Juan Carlos Ureta (Bilbao, 1956) es uno de los expertos en inversión más reconocidos de nuestros país. Consultor de varios grupos empresariales españoles y extranjeros, profundo conocedor de la realidad bancaria y defensor a ultranza de la normalización y democratización del mundo de las inversiones, asegura que nuestro país ha mejorado mucho en términos de cultura financiera, pero advierte de que aún queda mucho camino por recorrer.
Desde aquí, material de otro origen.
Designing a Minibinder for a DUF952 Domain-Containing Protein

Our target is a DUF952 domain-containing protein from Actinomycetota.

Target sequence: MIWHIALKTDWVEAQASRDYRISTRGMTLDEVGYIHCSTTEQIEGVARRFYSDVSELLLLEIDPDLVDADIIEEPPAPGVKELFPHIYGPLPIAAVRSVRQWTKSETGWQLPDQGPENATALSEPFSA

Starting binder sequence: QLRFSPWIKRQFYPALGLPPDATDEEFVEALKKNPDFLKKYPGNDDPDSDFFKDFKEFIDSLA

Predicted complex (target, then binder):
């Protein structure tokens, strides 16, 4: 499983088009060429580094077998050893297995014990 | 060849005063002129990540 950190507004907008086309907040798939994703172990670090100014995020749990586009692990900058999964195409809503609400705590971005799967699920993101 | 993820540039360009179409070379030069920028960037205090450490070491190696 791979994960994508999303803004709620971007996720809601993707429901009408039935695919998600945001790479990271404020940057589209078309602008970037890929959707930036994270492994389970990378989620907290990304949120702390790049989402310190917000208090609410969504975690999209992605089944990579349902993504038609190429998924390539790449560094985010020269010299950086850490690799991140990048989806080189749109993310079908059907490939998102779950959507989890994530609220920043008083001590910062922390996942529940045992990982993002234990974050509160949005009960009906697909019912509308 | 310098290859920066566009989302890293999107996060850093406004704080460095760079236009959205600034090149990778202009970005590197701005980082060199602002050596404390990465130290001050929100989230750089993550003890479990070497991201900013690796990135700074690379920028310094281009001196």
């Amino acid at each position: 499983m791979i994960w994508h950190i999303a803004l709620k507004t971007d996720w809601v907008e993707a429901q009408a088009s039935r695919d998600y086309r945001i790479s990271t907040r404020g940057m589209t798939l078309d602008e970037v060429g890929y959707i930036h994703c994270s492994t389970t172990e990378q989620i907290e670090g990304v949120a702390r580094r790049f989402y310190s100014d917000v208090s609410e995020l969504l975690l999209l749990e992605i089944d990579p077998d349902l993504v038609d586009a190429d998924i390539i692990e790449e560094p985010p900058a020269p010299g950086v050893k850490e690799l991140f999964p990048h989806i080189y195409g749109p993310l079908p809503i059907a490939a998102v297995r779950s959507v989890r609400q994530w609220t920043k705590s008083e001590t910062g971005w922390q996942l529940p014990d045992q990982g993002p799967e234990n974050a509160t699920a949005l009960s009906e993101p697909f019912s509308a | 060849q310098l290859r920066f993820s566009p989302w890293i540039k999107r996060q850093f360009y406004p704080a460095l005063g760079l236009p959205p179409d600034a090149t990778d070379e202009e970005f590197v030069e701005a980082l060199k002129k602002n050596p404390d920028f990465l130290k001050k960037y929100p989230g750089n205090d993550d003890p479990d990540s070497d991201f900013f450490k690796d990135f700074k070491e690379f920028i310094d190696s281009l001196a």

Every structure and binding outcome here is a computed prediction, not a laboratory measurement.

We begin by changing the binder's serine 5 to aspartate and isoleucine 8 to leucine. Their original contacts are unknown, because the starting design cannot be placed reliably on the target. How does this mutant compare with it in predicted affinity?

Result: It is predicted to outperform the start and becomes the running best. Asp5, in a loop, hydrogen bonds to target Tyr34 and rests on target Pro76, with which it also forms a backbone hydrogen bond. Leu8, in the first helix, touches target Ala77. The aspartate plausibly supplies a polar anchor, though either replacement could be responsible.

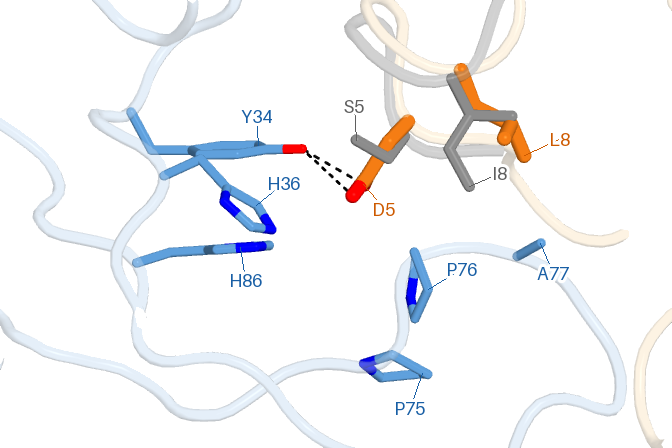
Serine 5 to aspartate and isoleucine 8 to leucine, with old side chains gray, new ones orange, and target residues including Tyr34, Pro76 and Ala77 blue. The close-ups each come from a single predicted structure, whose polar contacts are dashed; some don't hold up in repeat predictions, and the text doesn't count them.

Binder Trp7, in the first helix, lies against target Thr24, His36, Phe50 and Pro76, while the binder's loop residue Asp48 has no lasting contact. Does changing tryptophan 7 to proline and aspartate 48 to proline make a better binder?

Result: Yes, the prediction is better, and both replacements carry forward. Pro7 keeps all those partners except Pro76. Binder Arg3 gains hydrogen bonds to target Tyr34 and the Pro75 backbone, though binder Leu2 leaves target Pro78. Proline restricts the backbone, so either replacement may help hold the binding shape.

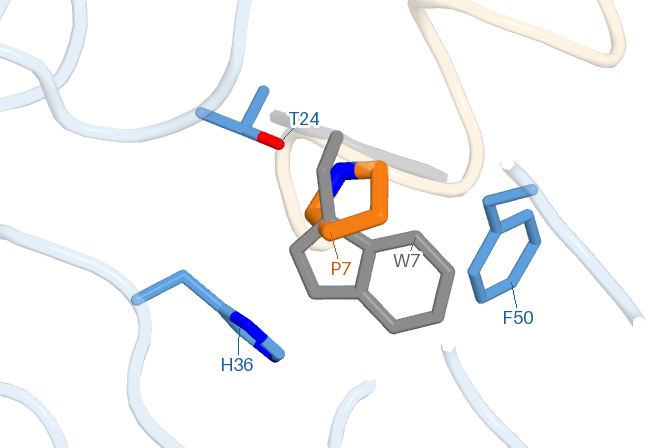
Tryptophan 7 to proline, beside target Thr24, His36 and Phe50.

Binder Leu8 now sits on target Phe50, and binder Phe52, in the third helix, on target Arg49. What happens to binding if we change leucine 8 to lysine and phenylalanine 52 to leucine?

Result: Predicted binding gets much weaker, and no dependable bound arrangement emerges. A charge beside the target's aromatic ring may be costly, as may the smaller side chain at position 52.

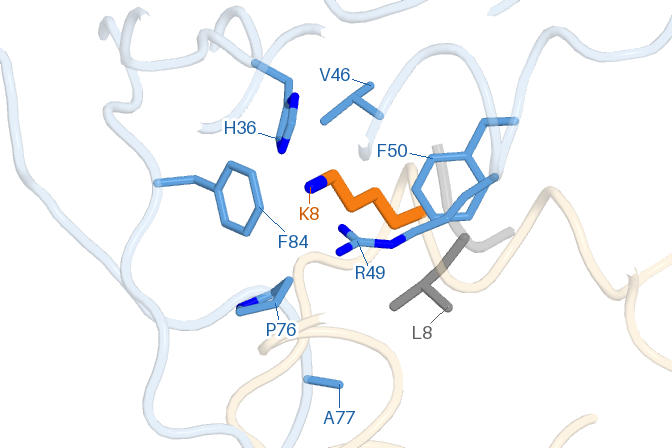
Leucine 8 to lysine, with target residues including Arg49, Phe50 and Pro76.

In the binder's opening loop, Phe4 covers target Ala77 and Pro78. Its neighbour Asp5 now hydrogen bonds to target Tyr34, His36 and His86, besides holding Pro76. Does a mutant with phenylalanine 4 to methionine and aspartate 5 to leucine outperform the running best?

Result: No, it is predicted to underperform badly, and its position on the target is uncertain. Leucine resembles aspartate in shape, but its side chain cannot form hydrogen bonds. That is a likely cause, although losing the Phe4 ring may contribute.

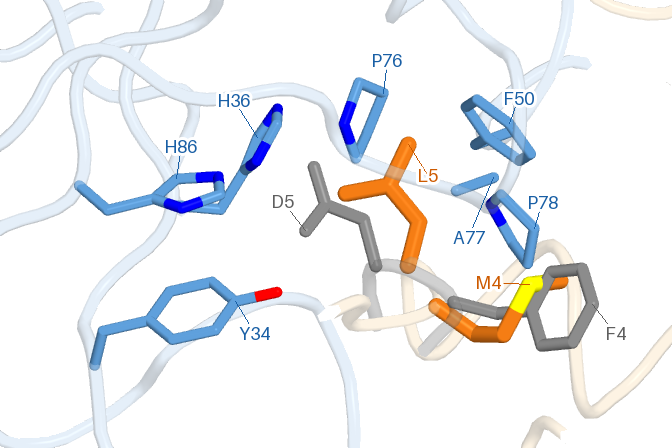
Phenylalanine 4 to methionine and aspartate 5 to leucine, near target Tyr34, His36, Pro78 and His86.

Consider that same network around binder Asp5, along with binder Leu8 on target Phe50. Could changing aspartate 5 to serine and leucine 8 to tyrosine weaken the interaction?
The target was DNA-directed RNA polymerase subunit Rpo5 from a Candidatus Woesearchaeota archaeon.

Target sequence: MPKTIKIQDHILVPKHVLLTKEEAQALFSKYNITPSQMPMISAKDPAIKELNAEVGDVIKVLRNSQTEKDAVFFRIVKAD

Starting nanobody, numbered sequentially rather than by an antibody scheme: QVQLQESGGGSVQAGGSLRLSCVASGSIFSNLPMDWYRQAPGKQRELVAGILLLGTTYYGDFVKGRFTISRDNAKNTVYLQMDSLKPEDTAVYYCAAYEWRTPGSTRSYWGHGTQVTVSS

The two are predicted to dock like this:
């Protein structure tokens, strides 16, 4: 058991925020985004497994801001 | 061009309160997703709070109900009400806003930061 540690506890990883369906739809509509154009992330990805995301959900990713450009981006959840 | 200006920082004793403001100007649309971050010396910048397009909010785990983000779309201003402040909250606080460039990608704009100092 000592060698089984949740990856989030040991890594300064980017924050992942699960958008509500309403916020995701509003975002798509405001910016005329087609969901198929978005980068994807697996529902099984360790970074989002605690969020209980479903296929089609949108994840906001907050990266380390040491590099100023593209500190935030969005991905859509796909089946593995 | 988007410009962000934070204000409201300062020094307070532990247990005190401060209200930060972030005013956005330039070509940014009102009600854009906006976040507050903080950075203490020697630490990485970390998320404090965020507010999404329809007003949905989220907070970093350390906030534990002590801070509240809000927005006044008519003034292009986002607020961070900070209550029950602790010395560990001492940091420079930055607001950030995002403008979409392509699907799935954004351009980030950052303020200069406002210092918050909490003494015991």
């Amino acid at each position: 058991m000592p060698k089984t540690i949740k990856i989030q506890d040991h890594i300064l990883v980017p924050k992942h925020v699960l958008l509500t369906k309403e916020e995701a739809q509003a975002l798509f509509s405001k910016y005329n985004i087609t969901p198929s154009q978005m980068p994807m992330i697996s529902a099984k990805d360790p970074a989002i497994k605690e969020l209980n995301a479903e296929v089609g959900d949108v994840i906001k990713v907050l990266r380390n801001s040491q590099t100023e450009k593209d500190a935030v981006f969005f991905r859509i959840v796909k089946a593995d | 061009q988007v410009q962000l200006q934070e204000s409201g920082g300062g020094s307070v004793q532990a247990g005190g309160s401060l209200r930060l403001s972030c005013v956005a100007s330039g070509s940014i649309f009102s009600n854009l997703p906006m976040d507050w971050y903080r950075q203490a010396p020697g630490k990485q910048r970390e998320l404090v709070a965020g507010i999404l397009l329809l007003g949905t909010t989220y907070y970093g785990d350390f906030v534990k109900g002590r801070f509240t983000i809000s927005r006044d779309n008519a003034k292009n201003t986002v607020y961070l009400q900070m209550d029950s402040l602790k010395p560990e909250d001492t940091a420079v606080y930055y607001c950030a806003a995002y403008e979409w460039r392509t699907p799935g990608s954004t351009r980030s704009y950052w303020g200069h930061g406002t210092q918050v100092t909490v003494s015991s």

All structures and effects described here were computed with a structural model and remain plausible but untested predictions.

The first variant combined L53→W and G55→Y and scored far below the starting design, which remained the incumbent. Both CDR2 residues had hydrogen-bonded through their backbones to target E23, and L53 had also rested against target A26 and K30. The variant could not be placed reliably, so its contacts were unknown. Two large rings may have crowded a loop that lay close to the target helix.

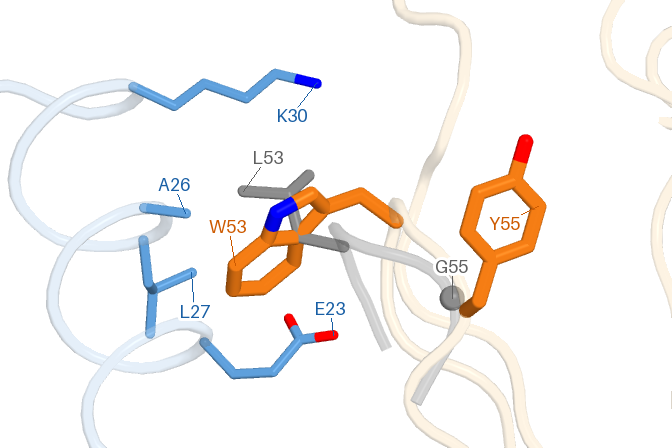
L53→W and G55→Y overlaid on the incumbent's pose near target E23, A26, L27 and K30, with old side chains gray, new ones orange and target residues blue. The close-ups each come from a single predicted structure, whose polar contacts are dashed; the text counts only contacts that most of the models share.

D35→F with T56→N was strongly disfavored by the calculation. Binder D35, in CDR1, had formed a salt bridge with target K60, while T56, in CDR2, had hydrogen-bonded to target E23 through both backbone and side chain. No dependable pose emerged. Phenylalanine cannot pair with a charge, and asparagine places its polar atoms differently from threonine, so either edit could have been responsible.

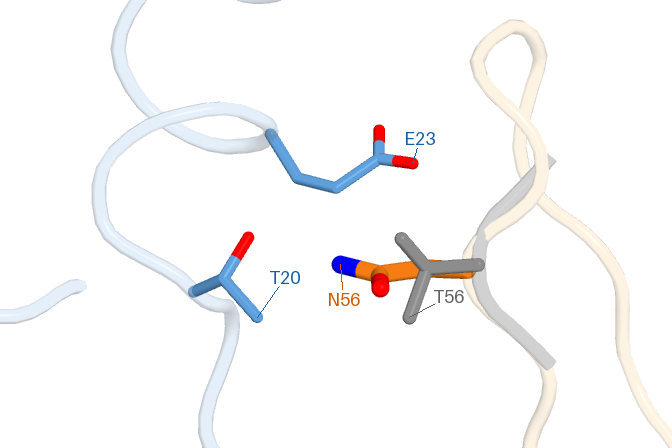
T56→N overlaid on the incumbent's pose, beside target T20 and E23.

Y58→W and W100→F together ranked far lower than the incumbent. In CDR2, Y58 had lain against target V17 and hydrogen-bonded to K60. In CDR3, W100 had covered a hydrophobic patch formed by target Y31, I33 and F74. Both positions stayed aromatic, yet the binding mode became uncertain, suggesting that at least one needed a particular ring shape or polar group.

—¿Falta educación financiera en España?

—Sí, sin duda. Es cierto que sería exagerado e injusto decir que hay una falta completa de educación financiera. Pero sí que se echa en falta una pedagogía básica. No es necesario conocer técnicamente como funciona un bono, pero las nociones elementales sí. Muchas de las personas que se aproximan por primera vez al mundo de la inversión lo hacen con la idea de que a la «Bolsa» se llega a una especie de todo o nada. O doblas tu inversión en dos días, o lo pierdes todo. Pero eso no es así. Invertir te da la posibilidad de tener una rentabilidad tranquila a lo largo del tiempo y mejor de lo que obtendrías con un depósito.

—¿Quién tiene la responsabilidad de poner en marcha esos programas de educación?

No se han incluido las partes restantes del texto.